## TASK GOAL
Beginning at the line containing "With Leu58→Ile, Ser103→Gly, Tyr105→Gly", repeat each line below exactly up to and including the line containing "Ser52→Leu with Tyr105→Asp". Do not repeat the pictures.

═════ PROVIDED RECORDS

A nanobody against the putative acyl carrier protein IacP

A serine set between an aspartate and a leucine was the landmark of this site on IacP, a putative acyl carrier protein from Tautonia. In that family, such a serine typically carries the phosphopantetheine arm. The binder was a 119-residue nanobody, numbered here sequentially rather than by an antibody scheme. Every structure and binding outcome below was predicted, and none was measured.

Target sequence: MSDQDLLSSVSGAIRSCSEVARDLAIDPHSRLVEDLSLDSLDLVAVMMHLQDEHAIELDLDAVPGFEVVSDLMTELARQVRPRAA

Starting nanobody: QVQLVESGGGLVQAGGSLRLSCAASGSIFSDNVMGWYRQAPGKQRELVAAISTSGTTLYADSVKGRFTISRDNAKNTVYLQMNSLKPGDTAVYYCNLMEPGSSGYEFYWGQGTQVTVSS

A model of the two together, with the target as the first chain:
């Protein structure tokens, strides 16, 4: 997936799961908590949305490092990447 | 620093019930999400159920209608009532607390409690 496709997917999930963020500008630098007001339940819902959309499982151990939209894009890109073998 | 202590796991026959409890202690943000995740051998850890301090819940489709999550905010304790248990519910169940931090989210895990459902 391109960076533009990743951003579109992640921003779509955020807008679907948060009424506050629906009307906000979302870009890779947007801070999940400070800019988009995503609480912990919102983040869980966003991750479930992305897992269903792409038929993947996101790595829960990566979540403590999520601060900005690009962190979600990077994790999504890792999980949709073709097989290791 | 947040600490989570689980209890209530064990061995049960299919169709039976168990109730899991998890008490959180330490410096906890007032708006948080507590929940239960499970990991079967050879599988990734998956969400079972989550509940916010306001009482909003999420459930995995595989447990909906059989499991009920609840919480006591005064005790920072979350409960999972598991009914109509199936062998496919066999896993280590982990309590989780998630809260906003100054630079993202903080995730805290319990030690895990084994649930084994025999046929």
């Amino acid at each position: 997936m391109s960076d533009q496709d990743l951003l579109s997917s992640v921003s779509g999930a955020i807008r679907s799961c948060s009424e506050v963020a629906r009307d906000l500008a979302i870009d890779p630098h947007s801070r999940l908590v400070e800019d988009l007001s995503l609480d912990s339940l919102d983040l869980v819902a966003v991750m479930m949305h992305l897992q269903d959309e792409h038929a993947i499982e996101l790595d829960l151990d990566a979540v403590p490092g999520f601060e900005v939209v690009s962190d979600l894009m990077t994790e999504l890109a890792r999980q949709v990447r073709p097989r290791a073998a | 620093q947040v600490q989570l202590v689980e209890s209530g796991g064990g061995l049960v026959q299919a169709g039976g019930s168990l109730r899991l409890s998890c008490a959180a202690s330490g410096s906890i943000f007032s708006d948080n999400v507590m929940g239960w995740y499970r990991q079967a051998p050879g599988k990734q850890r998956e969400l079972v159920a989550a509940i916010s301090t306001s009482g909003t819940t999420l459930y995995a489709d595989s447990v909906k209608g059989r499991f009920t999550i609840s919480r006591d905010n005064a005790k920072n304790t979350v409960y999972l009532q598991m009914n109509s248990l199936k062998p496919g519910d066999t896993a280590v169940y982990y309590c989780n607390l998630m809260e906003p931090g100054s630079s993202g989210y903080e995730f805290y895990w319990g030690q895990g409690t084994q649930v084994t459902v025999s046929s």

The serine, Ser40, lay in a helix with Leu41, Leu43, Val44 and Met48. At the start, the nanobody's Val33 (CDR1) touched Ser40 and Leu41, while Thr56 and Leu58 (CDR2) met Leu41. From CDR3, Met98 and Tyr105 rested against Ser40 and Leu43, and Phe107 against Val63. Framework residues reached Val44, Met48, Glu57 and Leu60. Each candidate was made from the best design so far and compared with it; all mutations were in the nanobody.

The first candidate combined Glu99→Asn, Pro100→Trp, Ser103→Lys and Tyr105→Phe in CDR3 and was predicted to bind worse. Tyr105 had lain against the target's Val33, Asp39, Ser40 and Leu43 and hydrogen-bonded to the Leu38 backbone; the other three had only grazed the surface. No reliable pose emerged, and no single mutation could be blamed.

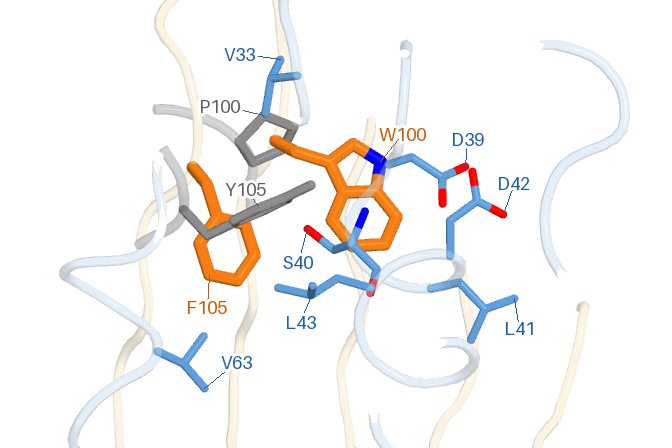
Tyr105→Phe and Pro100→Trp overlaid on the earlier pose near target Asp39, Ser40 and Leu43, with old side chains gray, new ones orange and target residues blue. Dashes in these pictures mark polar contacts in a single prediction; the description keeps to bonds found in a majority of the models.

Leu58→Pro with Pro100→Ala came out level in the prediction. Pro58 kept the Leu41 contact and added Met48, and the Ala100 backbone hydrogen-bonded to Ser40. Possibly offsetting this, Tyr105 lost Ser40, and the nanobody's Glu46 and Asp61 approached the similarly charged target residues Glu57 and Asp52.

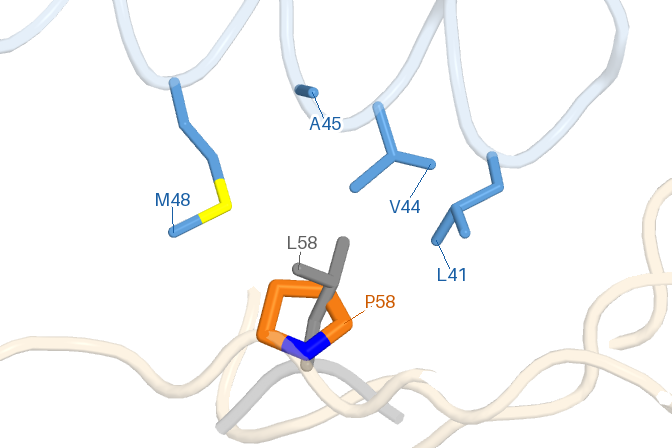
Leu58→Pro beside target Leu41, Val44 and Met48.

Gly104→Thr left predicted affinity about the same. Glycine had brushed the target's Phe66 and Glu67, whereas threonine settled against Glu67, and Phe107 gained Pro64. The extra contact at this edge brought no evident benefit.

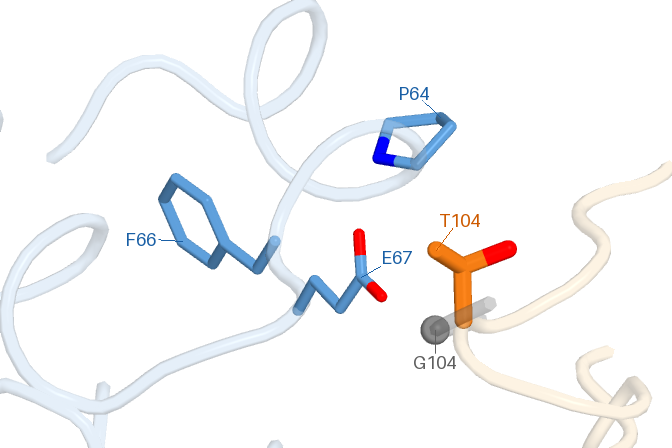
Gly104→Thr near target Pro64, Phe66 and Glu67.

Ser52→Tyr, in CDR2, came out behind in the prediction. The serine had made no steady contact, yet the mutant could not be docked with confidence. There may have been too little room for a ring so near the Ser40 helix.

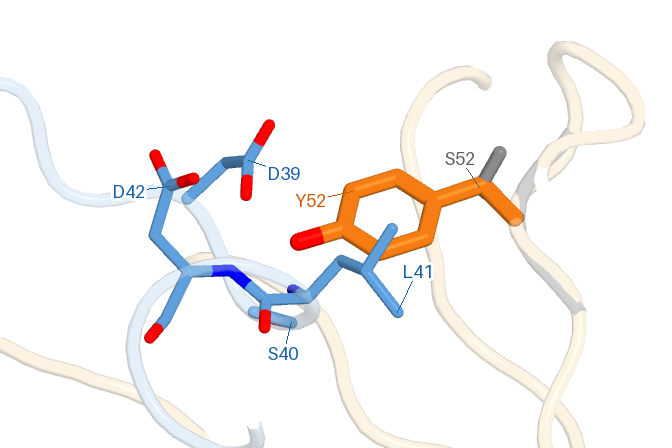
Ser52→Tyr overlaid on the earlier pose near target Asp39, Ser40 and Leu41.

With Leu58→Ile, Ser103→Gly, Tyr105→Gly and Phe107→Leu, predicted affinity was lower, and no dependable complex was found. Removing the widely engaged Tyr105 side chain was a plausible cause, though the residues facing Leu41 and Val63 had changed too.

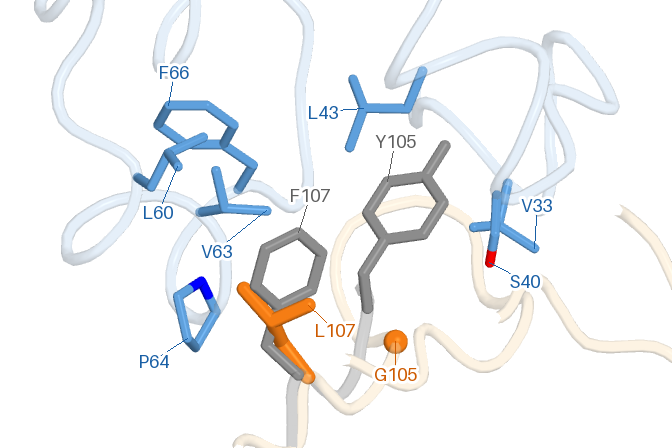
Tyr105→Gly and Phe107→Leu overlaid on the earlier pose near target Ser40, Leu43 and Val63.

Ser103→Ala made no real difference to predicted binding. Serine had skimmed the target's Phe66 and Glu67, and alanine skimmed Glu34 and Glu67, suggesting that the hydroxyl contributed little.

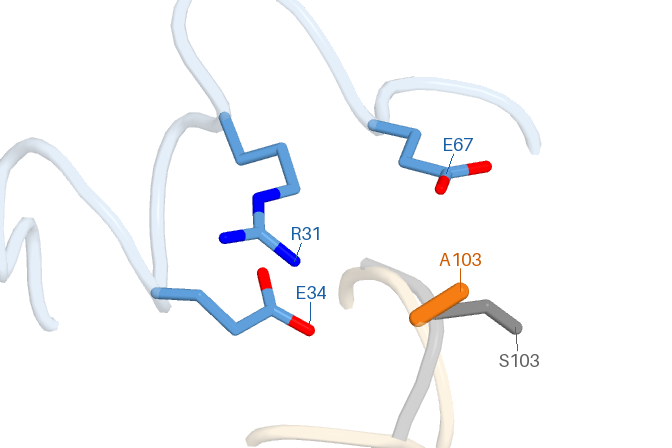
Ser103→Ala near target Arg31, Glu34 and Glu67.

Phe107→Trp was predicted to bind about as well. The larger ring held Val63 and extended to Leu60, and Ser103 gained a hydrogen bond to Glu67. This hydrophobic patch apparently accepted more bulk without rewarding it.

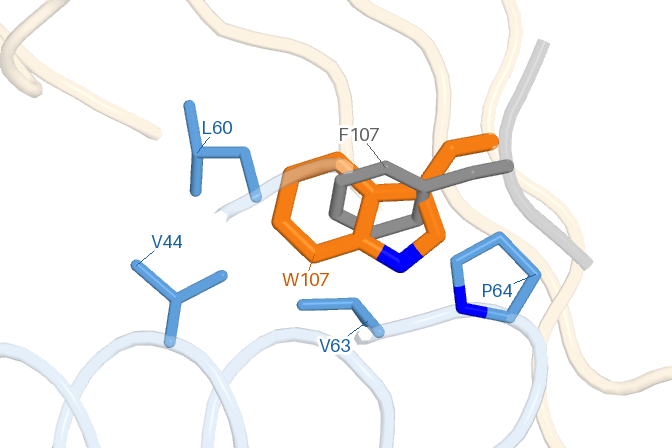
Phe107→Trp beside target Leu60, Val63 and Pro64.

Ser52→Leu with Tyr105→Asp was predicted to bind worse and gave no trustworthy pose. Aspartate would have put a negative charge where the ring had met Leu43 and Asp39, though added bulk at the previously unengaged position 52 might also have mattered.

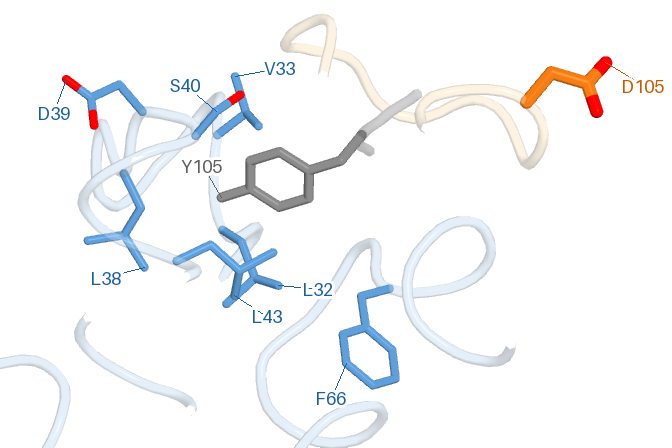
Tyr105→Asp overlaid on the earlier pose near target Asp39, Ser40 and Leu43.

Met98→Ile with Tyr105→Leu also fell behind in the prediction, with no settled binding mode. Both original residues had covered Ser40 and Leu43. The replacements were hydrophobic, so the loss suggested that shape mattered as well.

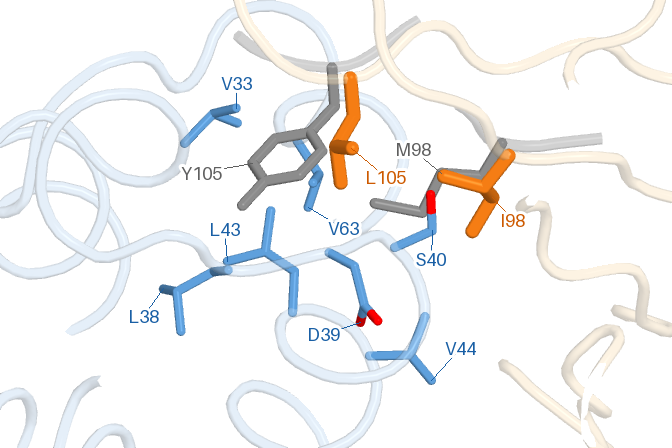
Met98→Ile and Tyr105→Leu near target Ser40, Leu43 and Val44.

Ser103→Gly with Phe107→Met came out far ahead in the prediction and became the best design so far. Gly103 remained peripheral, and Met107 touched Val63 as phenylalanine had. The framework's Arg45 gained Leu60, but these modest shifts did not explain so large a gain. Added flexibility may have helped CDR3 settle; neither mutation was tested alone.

══════════

## EXERCISE RESULT
With Leu58→Ile, Ser103→Gly, Tyr105→Gly and Phe107→Leu, predicted affinity was lower, and no dependable complex was found. Removing the widely engaged Tyr105 side chain was a plausible cause, though the residues facing Leu41 and Val63 had changed too.

Tyr105→Gly and Phe107→Leu overlaid on the earlier pose near target Ser40, Leu43 and Val63.

Ser103→Ala made no real difference to predicted binding. Serine had skimmed the target's Phe66 and Glu67, and alanine skimmed Glu34 and Glu67, suggesting that the hydroxyl contributed little.

Ser103→Ala near target Arg31, Glu34 and Glu67.

Phe107→Trp was predicted to bind about as well. The larger ring held Val63 and extended to Leu60, and Ser103 gained a hydrogen bond to Glu67. This hydrophobic patch apparently accepted more bulk without rewarding it.

Phe107→Trp beside target Leu60, Val63 and Pro64.

Ser52→Leu with Tyr105→Asp was predicted to bind worse and gave no trustworthy pose. Aspartate would have put a negative charge where the ring had met Leu43 and Asp39, though added bulk at the previously unengaged position 52 might also have mattered.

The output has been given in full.